Pertemuan minggu kelima
Ni Luh Sriyani (18413241001)
Syukur dan Kebahagiaan Tanpa Beban
Rabu, 26 Februari 2020 merupakan pertemuan kelima untuk
mata kuliah Etika dan Profesi Keguruan. Di minggu ini banyak hal positif yang
telah saya lalui danbisa saya jadikan
pelajaran hidup, mulai dari kegiatan organisasi mahasiswa yang menuntut saya
untuk pandai mengatur waktu, kegiatan kerelawanan yang banyak mengajarkan saya
tentang berbagi dan belajar bersama orang-orang yang mungkin kurang beruntung
dari saya dan banyak kegiatan positif lainnya. Namun, disini saya akan
menceritakan satu hal yang mungkin bisa menjadi pelajaran hidup bagi kita
semua. Tepatnya di hari minggu saya dan teman2 satu komunitas melaksanakan
kegiatan jual baju bekas di Sundmor UGM, kegiatan tersebut kami laksanakan
dalam rangka mengumpulkan uang dari sumbangan baju bekas yang mana hasilnya
akan disalurkan untuk anak-anak pemulung yang tergabung dalam Sekolah Marginal.
Sekolah Marginal sendiri merupakan organisasi pendidikan alternatif yang
mewadahi anak-anak pemulung di Desa Kledokan,Caturtunggal untuk dapat mengenyam
pendidikan dan merasakan bagaimana iklim proses belajar mengajar. Keberadaan sekolah
tersebut sudah digagas sejak dulu oleh mahasiswa yang kini tergabung dalam
sebuah perkumpulan yaitu Komunitas Sekolah Marginal. Saya sendiri juga
terpanggil untuk ikut membantu pendidikan disana dengan bergabung sebagai
relawan pengajar calistung di sekolah tersebut.

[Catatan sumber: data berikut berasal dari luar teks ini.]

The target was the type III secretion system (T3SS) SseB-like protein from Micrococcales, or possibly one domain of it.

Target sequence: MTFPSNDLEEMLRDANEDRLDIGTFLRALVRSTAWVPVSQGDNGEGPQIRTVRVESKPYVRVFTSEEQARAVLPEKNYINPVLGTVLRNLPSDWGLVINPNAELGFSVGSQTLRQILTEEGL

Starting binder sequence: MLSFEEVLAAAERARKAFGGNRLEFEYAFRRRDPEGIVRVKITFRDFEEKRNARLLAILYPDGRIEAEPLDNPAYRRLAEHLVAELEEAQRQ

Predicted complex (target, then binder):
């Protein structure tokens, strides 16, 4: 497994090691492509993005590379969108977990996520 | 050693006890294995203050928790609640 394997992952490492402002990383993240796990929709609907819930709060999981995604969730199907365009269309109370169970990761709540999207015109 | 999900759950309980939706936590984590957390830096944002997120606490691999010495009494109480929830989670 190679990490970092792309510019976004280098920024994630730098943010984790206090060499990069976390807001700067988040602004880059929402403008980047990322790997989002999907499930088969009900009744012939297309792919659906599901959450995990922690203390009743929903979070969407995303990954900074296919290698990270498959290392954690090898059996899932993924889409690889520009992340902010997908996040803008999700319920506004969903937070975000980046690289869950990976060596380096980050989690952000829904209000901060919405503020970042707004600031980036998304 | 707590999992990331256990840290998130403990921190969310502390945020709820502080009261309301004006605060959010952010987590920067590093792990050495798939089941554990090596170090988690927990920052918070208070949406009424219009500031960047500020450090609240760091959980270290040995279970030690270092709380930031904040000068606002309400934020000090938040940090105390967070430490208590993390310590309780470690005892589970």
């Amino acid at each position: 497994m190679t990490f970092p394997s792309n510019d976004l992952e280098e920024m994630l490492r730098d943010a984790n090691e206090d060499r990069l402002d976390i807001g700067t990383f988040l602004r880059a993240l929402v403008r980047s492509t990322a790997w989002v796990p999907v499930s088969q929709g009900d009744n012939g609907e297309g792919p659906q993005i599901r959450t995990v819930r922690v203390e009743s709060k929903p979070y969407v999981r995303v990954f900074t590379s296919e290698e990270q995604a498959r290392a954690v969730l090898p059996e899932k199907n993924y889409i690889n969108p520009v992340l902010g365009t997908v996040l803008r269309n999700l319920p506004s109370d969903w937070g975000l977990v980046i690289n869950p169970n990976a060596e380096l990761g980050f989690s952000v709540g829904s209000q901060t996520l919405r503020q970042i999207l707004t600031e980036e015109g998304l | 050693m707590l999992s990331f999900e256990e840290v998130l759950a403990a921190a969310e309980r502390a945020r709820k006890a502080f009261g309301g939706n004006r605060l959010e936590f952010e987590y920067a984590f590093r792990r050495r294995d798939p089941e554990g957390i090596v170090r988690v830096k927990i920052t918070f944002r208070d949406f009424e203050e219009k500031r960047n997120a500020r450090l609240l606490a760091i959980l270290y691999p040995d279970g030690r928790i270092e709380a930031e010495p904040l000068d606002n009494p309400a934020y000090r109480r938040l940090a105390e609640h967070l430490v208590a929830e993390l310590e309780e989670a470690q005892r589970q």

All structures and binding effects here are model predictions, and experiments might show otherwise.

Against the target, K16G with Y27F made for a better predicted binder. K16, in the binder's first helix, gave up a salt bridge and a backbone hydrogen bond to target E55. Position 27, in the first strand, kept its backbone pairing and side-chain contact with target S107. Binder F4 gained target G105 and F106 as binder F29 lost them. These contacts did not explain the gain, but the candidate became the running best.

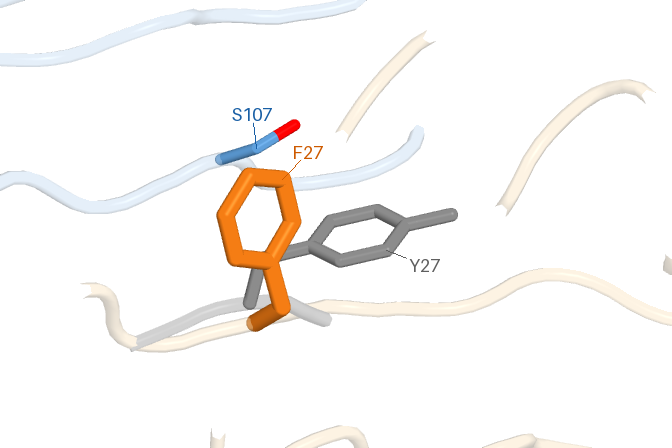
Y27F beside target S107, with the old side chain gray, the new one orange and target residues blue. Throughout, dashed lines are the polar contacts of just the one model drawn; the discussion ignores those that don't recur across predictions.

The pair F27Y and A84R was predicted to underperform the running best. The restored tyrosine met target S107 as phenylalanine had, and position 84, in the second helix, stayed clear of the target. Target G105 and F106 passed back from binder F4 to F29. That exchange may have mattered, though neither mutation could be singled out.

Selama berproses disana, saya mendapatkan banyak
sekali pelajaran hidup yang senantiasa membentuk pola pikir dan kepribadian
saya menjadi lebih baik. Mengerti akan sebuah kondisi tak layak yang dirasakan
anak-anak pemulung disana, namun mereka tak bisa berbuat banyak mengingat
pengetahuan yang kurang memadai menjadi faktor sulitnya mereka untuk maju dan
berjuang dari keterpurukan kondisi hidup. Selama menjadi relawan disana
pemandangan kemiskinan, ketidaklayakan, dan kemarginalan memang setiap hari
dapat saya lihat, namun satu hal yang membuat saya kagum adalah ketika melihat
betapa anak-anak disana tetap menikmati hidup mereka ditengah ketidaklayakan
yang mendera. Mereka tetap bisa bermain dengan canda tawa yang tak dibuat-buat
bersama teman-teman yang memiliki nasib yang sama, mereka tetap bisa tertawa
cekikikan dengan guyonan yang sederhana, mereka tetap menikmati betapa lezatnya
masakan yang dibuat oleh orangtuanya sesama pemulung, juga mereka dengan penuh
antusias menikmati proses pembelajaran yang diberikan oleh kakak-kakak
Komunitas Sekolah Marginal. Mereka semua menikmati hidupnya tanpa beban yang
berarti. Hal tersebut memberikan saya pelajaran tentang betapa kebahagiaan itu
bisa kita dapatkan dari hal-hal yang sederhana, hal-hal yang kita nikmati dalam
kehidupan ini. Iyaaa, nikmati dengan penuh rasa syukur, seberapapun terpuruknya
keadaan kita dalam hidup ini. Syukur menjadikan kehidupan kita lebih bermakna,
lebih percaya diri bahwa kebahagiaan bisa dirasakan semua orang tak terkecuali
para pemulung sekalipun. Mereka memang memiliki kondisi hidup yang kurang
mengenakan tapi hal tersebut tak menghalangi betapa mereka menikmati
kebahagiaan hidupnya dengan cara-cara yang sederhana. Syukur menjadi prinsip
penting yang membuat hidup mereka bermakna dan bahagia.